#### WORK TO BE COMPLETED:
Reproduce all of the entries character for character, while leaving out any pictures they contain.

#### AVAILABLE DATA:
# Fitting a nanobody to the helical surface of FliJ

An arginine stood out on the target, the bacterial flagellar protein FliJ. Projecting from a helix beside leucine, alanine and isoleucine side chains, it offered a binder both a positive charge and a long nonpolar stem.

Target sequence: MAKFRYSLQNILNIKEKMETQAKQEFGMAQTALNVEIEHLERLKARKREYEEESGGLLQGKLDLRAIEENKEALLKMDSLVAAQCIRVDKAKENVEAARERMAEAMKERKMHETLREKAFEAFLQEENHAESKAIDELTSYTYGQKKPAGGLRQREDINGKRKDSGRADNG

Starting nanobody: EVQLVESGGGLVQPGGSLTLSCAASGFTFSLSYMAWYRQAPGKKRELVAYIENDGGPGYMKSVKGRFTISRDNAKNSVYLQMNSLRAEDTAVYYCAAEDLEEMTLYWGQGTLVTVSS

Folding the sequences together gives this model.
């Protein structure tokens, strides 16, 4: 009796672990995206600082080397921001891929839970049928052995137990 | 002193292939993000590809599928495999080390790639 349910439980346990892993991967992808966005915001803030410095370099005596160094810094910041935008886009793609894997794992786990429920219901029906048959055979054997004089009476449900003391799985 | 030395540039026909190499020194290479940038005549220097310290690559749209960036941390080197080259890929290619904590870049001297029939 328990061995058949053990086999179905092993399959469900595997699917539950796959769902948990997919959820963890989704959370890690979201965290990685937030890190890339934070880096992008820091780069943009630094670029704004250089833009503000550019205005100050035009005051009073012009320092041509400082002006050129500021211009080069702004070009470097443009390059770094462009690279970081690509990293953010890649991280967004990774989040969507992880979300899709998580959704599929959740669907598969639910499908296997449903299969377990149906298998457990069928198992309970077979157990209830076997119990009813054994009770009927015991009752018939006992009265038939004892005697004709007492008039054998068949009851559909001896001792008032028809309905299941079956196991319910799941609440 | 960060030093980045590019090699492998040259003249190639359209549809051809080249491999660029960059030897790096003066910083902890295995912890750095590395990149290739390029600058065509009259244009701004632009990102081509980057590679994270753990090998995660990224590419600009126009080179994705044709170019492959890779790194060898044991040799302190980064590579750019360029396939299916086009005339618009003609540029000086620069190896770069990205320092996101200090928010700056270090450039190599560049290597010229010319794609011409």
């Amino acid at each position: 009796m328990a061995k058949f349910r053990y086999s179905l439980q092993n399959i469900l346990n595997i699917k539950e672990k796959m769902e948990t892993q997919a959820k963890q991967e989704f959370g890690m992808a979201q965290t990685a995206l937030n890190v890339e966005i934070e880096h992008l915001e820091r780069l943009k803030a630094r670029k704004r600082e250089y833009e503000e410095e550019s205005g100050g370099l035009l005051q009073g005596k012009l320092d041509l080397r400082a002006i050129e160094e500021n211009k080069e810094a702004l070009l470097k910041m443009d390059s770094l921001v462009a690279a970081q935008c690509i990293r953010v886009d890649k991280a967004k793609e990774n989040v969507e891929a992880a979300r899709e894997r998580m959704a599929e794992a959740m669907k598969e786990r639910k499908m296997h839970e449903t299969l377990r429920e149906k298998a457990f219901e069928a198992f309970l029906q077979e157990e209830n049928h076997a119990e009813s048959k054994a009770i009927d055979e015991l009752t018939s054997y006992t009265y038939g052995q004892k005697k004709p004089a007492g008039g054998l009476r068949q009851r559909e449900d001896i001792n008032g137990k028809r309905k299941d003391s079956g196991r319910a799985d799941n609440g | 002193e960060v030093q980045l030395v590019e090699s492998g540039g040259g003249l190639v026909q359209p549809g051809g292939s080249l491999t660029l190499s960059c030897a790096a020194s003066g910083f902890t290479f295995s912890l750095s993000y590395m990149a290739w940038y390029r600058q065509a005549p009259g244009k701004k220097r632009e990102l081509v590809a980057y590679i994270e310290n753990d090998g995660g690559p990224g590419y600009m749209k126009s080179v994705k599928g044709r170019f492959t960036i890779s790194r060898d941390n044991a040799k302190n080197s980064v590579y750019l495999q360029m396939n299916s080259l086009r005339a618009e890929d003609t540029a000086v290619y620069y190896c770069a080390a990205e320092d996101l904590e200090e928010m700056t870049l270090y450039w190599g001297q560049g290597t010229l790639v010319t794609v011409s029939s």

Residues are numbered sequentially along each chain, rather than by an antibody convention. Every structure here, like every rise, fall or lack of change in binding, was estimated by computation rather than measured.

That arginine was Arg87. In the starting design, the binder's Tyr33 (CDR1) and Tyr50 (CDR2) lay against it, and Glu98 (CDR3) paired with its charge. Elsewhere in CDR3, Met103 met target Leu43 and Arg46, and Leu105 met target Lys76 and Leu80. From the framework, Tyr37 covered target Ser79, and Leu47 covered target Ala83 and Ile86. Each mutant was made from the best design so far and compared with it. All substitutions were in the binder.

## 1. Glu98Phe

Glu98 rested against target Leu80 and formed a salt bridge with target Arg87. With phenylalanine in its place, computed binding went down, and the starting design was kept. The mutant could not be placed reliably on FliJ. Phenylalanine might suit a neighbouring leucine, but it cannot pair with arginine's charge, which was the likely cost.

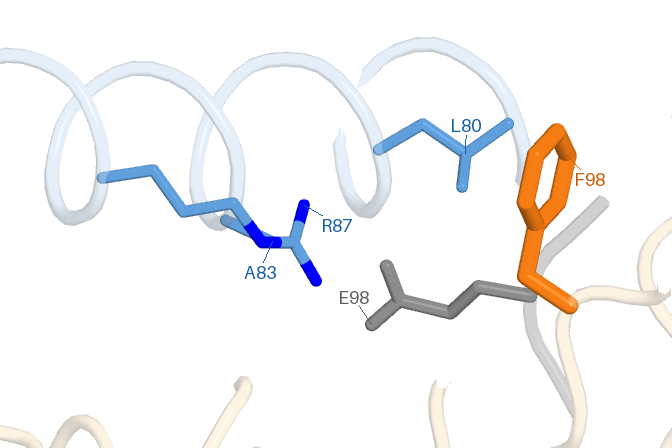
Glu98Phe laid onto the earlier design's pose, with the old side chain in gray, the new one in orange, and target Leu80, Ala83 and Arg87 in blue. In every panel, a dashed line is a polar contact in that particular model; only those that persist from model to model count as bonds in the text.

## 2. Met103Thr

#### FINAL ANSWER:
# Fitting a nanobody to the helical surface of FliJ

An arginine stood out on the target, the bacterial flagellar protein FliJ. Projecting from a helix beside leucine, alanine and isoleucine side chains, it offered a binder both a positive charge and a long nonpolar stem.

Target sequence: MAKFRYSLQNILNIKEKMETQAKQEFGMAQTALNVEIEHLERLKARKREYEEESGGLLQGKLDLRAIEENKEALLKMDSLVAAQCIRVDKAKENVEAARERMAEAMKERKMHETLREKAFEAFLQEENHAESKAIDELTSYTYGQKKPAGGLRQREDINGKRKDSGRADNG

Starting nanobody: EVQLVESGGGLVQPGGSLTLSCAASGFTFSLSYMAWYRQAPGKKRELVAYIENDGGPGYMKSVKGRFTISRDNAKNSVYLQMNSLRAEDTAVYYCAAEDLEEMTLYWGQGTLVTVSS

Folding the sequences together gives this model.
């Protein structure tokens, strides 16, 4: 009796672990995206600082080397921001891929839970049928052995137990 | 002193292939993000590809599928495999080390790639 349910439980346990892993991967992808966005915001803030410095370099005596160094810094910041935008886009793609894997794992786990429920219901029906048959055979054997004089009476449900003391799985 | 030395540039026909190499020194290479940038005549220097310290690559749209960036941390080197080259890929290619904590870049001297029939 328990061995058949053990086999179905092993399959469900595997699917539950796959769902948990997919959820963890989704959370890690979201965290990685937030890190890339934070880096992008820091780069943009630094670029704004250089833009503000550019205005100050035009005051009073012009320092041509400082002006050129500021211009080069702004070009470097443009390059770094462009690279970081690509990293953010890649991280967004990774989040969507992880979300899709998580959704599929959740669907598969639910499908296997449903299969377990149906298998457990069928198992309970077979157990209830076997119990009813054994009770009927015991009752018939006992009265038939004892005697004709007492008039054998068949009851559909001896001792008032028809309905299941079956196991319910799941609440 | 960060030093980045590019090699492998040259003249190639359209549809051809080249491999660029960059030897790096003066910083902890295995912890750095590395990149290739390029600058065509009259244009701004632009990102081509980057590679994270753990090998995660990224590419600009126009080179994705044709170019492959890779790194060898044991040799302190980064590579750019360029396939299916086009005339618009003609540029000086620069190896770069990205320092996101200090928010700056270090450039190599560049290597010229010319794609011409």
């Amino acid at each position: 009796m328990a061995k058949f349910r053990y086999s179905l439980q092993n399959i469900l346990n595997i699917k539950e672990k796959m769902e948990t892993q997919a959820k963890q991967e989704f959370g890690m992808a979201q965290t990685a995206l937030n890190v890339e966005i934070e880096h992008l915001e820091r780069l943009k803030a630094r670029k704004r600082e250089y833009e503000e410095e550019s205005g100050g370099l035009l005051q009073g005596k012009l320092d041509l080397r400082a002006i050129e160094e500021n211009k080069e810094a702004l070009l470097k910041m443009d390059s770094l921001v462009a690279a970081q935008c690509i990293r953010v886009d890649k991280a967004k793609e990774n989040v969507e891929a992880a979300r899709e894997r998580m959704a599929e794992a959740m669907k598969e786990r639910k499908m296997h839970e449903t299969l377990r429920e149906k298998a457990f219901e069928a198992f309970l029906q077979e157990e209830n049928h076997a119990e009813s048959k054994a009770i009927d055979e015991l009752t018939s054997y006992t009265y038939g052995q004892k005697k004709p004089a007492g008039g054998l009476r068949q009851r559909e449900d001896i001792n008032g137990k028809r309905k299941d003391s079956g196991r319910a799985d799941n609440g | 002193e960060v030093q980045l030395v590019e090699s492998g540039g040259g003249l190639v026909q359209p549809g051809g292939s080249l491999t660029l190499s960059c030897a790096a020194s003066g910083f902890t290479f295995s912890l750095s993000y590395m990149a290739w940038y390029r600058q065509a005549p009259g244009k701004k220097r632009e990102l081509v590809a980057y590679i994270e310290n753990d090998g995660g690559p990224g590419y600009m749209k126009s080179v994705k599928g044709r170019f492959t960036i890779s790194r060898d941390n044991a040799k302190n080197s980064v590579y750019l495999q360029m396939n299916s080259l086009r005339a618009e890929d003609t540029a000086v290619y620069y190896c770069a080390a990205e320092d996101l904590e200090e928010m700056t870049l270090y450039w190599g001297q560049g290597t010229l790639v010319t794609v011409s029939s």

Residues are numbered sequentially along each chain, rather than by an antibody convention. Every structure here, like every rise, fall or lack of change in binding, was estimated by computation rather than measured.

That arginine was Arg87. In the starting design, the binder's Tyr33 (CDR1) and Tyr50 (CDR2) lay against it, and Glu98 (CDR3) paired with its charge. Elsewhere in CDR3, Met103 met target Leu43 and Arg46, and Leu105 met target Lys76 and Leu80. From the framework, Tyr37 covered target Ser79, and Leu47 covered target Ala83 and Ile86. Each mutant was made from the best design so far and compared with it. All substitutions were in the binder.

## 1. Glu98Phe

Glu98 rested against target Leu80 and formed a salt bridge with target Arg87. With phenylalanine in its place, computed binding went down, and the starting design was kept. The mutant could not be placed reliably on FliJ. Phenylalanine might suit a neighbouring leucine, but it cannot pair with arginine's charge, which was the likely cost.

Glu98Phe laid onto the earlier design's pose, with the old side chain in gray, the new one in orange, and target Leu80, Ala83 and Arg87 in blue. In every panel, a dashed line is a polar contact in that particular model; only those that persist from model to model count as bonds in the text.

## 2. Met103Thr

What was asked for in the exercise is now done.